Methods We conducted secondary analysis of survey data collected in 2011–2013 from heterosexually experienced youth ages 15–24 in Baltimore, Maryland, USA. Analyses are limited to women with at least one recent (past 6 months) sex partner (n=171 participants, reporting on 271 relationships). Using generalised estimating equations with logit function for correlated binary responses, we evaluate associations of BFR with partner characteristics, sexual risk behaviour and contraceptive non-use.

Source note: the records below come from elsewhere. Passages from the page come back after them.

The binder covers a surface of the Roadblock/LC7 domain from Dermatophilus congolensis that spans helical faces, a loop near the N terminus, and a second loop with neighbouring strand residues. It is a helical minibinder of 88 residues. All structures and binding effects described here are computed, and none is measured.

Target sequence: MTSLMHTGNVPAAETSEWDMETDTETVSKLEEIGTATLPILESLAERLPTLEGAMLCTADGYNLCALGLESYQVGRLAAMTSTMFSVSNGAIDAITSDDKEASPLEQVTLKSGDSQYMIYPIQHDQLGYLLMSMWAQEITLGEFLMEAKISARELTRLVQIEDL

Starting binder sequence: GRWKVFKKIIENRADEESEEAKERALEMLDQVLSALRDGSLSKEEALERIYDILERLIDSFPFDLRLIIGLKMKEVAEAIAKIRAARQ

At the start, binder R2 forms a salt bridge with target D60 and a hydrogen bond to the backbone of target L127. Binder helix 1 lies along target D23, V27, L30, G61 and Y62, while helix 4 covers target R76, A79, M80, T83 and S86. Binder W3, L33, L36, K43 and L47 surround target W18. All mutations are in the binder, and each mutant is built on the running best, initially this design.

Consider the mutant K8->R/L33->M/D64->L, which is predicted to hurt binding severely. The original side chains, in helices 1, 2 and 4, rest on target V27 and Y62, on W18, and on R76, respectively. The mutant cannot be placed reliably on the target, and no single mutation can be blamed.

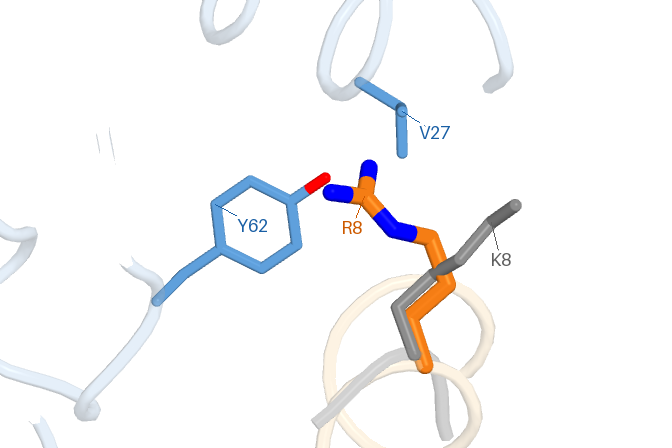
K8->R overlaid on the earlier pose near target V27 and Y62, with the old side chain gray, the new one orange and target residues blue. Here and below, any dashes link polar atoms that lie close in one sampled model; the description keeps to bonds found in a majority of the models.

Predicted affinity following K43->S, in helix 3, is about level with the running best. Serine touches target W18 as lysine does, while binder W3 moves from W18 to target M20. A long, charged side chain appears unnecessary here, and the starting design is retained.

Results At least one BFR partner was reported by 25.2%. Male partners in BFRs were more likely to have been incarcerated or arrested. BFRs were more often characterised by women as ‘main’ versus ‘casual’ partners (adjusted OR (AOR) 3.92, 95% CI 1.19 to 12.9). In adjusted analyses, BFR was associated with condom non-use for vaginal (AOR 12.3, 95% CI 3.92 to 38.7) and anal (AOR 3.32, 95% CI 1.34 to 8.22) intercourse. While BFR was associated with contraceptive non-use (AOR 2.21, 95% CI 1.01 to 4.84), this association attenuated to non-significance after adjusting for partnership type (AOR 2.06, 95% CI 0.91 to 4.67).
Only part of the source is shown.